You have the right to remain silent.
 
If you give up that right, anything you say can and will be used against you for OVERHEARD IN THE STREAM SATURDAY.
 
You have the right to throw a hissy fit and stomp your feet.
 
If you cannot censor yourself we will mis-quote you.
 
During any blog posts, comments, private messages and public chats you may decide at any time to exercise these rights, not answer any questions, or make any statements...."
 

 
STAFF OF SPIES:
 
SHERLOCK'S SISTA - HEAD DICK
 
THAT GIRL, ROUGH RIDER, IMA TATTLETALE, FBI SPY GIRL, LOOSELIPS, WILDCHERRY, GLOBAL G,
THE BALDING EAGLE, LL LISTS, THE ITCH SNITCH, BAM BAM,
DUSTBUNNY, SHEILA TELLALL, YELLOW SNOW PATROL, THE REVEALER, AGENT 006, THE PINK PANTHER, KNNSEY MILHONE PI, THE BIG SWIFTY
 
This week's special agents: 
 
BELLE'S BOY & RANDY'S MOM
 
Yep, you read correctly Belle's own son and Randy's own mother rated them out.....oh the humanity! 

ROSIE:  And I guess sanity is just a matter of perception huh? I'm just glad you have thoughts in the morning.


ICE:  As a shiver runs up my back, to my neck... I begin to whistle.


MR. ORNERY:  You're among friends here. At least you were before you began associating with me. Often it is better to NOT read the comments before commenting. Sure works for me.

(Bet ya didn't know I spoke fluent gibberish, did you?)


KRISTIN:  On a side note... I lost my pants AND my soup the other night, and neither one has reappeared. The soup’s probably not very tasty anymore, but it’s almost fall here in the Midwest, and I’m gonna need those pants.


ASH'S MOM:  Yes, I know how hard 4th grade can be. I am certain I was once in 4th grade a long, long, long time ago...in a galaxy far far away!


RANDY:  The girls on this site would chew me up and spit me out like bad tobacky.


COLO:  I am particularly fond of hussies....feel right at home with that description....
 

PUPPY:  Hussies abound!

 
BELLE:  I do declare I don't know what I am going to do with Bubba and Nub.

 
DAISY:  And if you're a hussy, Colo's a hussy, Pup's a hussy, Lucy's a hussy... I wanna be a hussy too!!  

 
SHERRY:  Um, do you need Pink Hair to be a Hussy? 

 
BELLE: To anwser your question, Pink hair is not a hussy requirement. However, it does make it easier for us to identify one another in a crowd.

 
BELLE:  I find it rather strange that the voices in my head are named Bubba and Nub. 

 
MR. ORNERY:  Okay, okay, lock away the silverware.
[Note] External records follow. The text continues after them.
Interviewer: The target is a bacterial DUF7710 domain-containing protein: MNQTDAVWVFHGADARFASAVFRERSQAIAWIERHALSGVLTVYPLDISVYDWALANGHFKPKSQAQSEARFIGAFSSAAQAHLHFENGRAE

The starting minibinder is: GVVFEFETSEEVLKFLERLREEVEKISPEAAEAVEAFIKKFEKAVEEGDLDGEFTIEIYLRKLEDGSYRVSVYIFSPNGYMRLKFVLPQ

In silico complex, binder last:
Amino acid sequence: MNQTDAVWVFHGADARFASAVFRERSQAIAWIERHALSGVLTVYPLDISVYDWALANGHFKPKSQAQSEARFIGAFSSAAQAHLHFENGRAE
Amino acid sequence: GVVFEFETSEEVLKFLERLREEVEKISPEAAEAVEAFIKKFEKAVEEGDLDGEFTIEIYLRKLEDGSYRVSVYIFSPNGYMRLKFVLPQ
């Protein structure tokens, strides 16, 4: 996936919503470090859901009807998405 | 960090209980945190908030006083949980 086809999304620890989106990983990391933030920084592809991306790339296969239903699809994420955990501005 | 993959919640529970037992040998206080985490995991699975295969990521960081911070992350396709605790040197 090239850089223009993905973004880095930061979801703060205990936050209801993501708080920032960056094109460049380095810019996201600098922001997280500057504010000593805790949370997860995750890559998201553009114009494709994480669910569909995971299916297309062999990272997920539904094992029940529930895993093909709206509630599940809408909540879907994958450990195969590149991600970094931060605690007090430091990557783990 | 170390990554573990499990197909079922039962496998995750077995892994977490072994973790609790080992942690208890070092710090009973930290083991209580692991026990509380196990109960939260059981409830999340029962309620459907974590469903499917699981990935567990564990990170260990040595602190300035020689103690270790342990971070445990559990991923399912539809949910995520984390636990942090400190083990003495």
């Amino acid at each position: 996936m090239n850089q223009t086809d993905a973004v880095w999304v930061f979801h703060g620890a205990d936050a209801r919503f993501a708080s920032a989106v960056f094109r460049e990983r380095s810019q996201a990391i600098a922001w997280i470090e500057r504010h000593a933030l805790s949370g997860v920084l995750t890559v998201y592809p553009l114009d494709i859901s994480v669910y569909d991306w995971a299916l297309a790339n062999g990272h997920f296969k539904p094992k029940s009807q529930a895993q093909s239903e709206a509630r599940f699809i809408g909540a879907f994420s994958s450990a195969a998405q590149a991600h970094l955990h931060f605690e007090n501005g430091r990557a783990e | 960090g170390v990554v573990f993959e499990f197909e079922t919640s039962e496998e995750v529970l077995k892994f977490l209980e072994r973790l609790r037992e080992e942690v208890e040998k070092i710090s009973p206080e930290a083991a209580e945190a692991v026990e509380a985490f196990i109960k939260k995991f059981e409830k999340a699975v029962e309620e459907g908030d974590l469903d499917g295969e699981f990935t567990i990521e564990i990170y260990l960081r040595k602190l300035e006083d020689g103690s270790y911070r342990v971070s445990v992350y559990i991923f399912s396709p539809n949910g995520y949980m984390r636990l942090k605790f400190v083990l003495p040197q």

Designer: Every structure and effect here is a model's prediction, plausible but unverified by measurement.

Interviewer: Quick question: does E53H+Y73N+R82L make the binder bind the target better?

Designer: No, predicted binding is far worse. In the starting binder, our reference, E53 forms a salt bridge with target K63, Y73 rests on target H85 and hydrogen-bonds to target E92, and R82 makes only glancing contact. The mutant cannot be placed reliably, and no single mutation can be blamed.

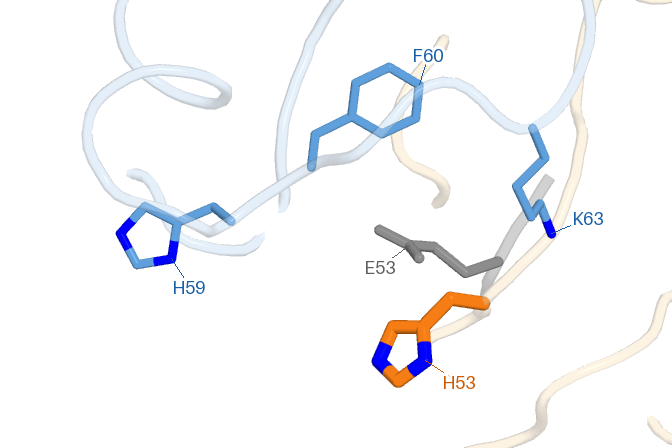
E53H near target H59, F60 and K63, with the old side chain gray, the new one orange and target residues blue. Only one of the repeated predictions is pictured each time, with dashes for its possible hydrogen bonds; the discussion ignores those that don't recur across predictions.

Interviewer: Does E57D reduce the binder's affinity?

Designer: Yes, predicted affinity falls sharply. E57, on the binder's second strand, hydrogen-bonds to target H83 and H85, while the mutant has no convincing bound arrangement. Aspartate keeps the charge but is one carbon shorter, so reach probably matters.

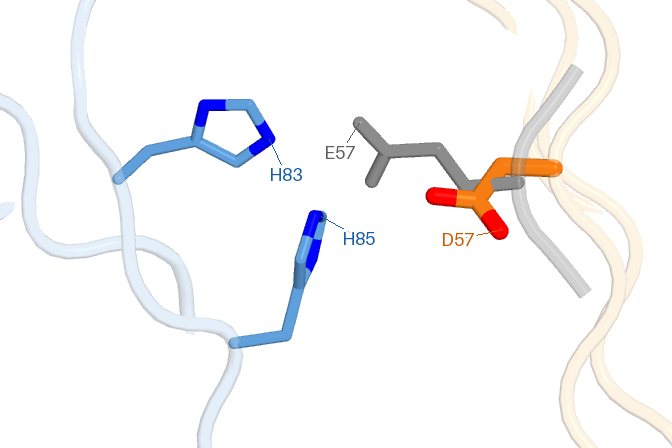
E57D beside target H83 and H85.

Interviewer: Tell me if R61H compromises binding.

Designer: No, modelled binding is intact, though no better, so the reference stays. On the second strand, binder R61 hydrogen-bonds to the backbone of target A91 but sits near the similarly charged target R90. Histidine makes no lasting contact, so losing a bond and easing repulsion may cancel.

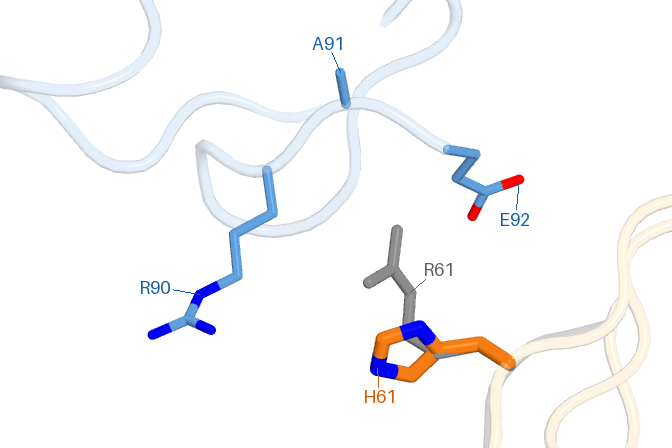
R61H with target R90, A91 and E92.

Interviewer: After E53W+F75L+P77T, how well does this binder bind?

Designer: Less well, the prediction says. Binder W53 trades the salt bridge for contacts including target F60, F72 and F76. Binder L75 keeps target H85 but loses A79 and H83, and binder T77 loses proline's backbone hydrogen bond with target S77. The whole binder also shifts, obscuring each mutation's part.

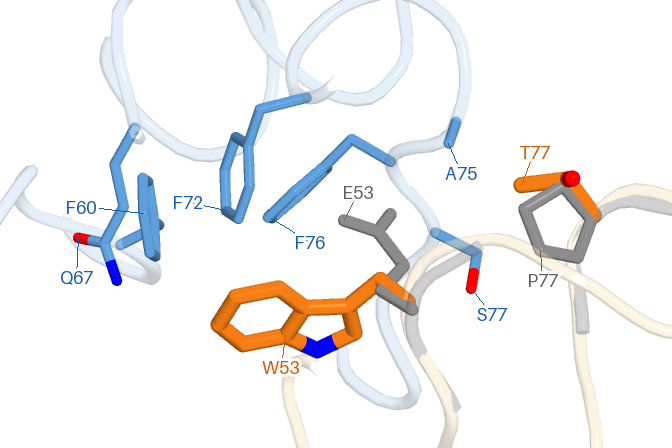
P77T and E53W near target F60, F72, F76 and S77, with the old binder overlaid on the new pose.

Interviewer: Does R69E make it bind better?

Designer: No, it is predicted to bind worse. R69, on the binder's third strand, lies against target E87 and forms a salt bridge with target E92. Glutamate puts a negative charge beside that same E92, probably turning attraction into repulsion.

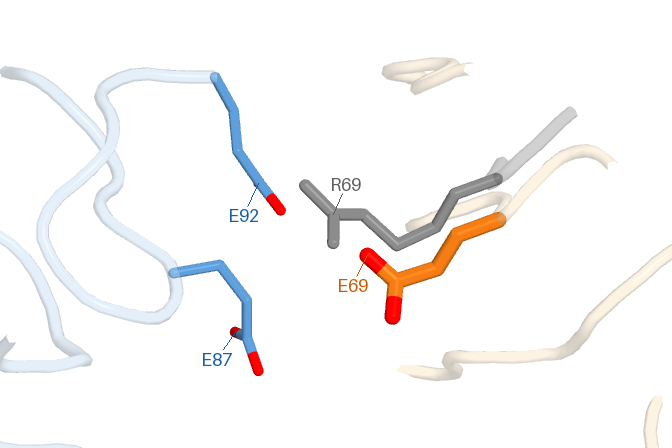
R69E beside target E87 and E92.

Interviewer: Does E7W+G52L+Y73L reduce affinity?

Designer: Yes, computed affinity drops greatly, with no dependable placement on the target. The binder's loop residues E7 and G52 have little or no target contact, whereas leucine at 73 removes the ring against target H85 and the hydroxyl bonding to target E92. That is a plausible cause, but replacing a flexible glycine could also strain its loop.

See if I care. And hand me a drink in a Flintstone glass instead of the fine crystal. And make me take off my ratty slippers at the door. Sure, sure, I'll even stay away from the DON'T TOUCH cabinet. And sit in the chair with the wobbly leg.

 

 

A NEW FEATURE HERE AT OVERHEARD IS

SCRATCH N SNIFFF

MR. ORNERY'S SLIPPERS

NAME THAT FUNK !


POLAR BEAR:  And don’t forget…. I will be watching… and I will l be waiting and if any of you misbehave or step out of line here at The Darkside Tavern, you might just find a shape shifter with glowing red eyes coming towards you and a big bear paw will tap you on your shoulder. Trust me… a bear’s sharp claws slashing the flesh of your pretty little face is not a pleasant experience…. So you better behave yourselves.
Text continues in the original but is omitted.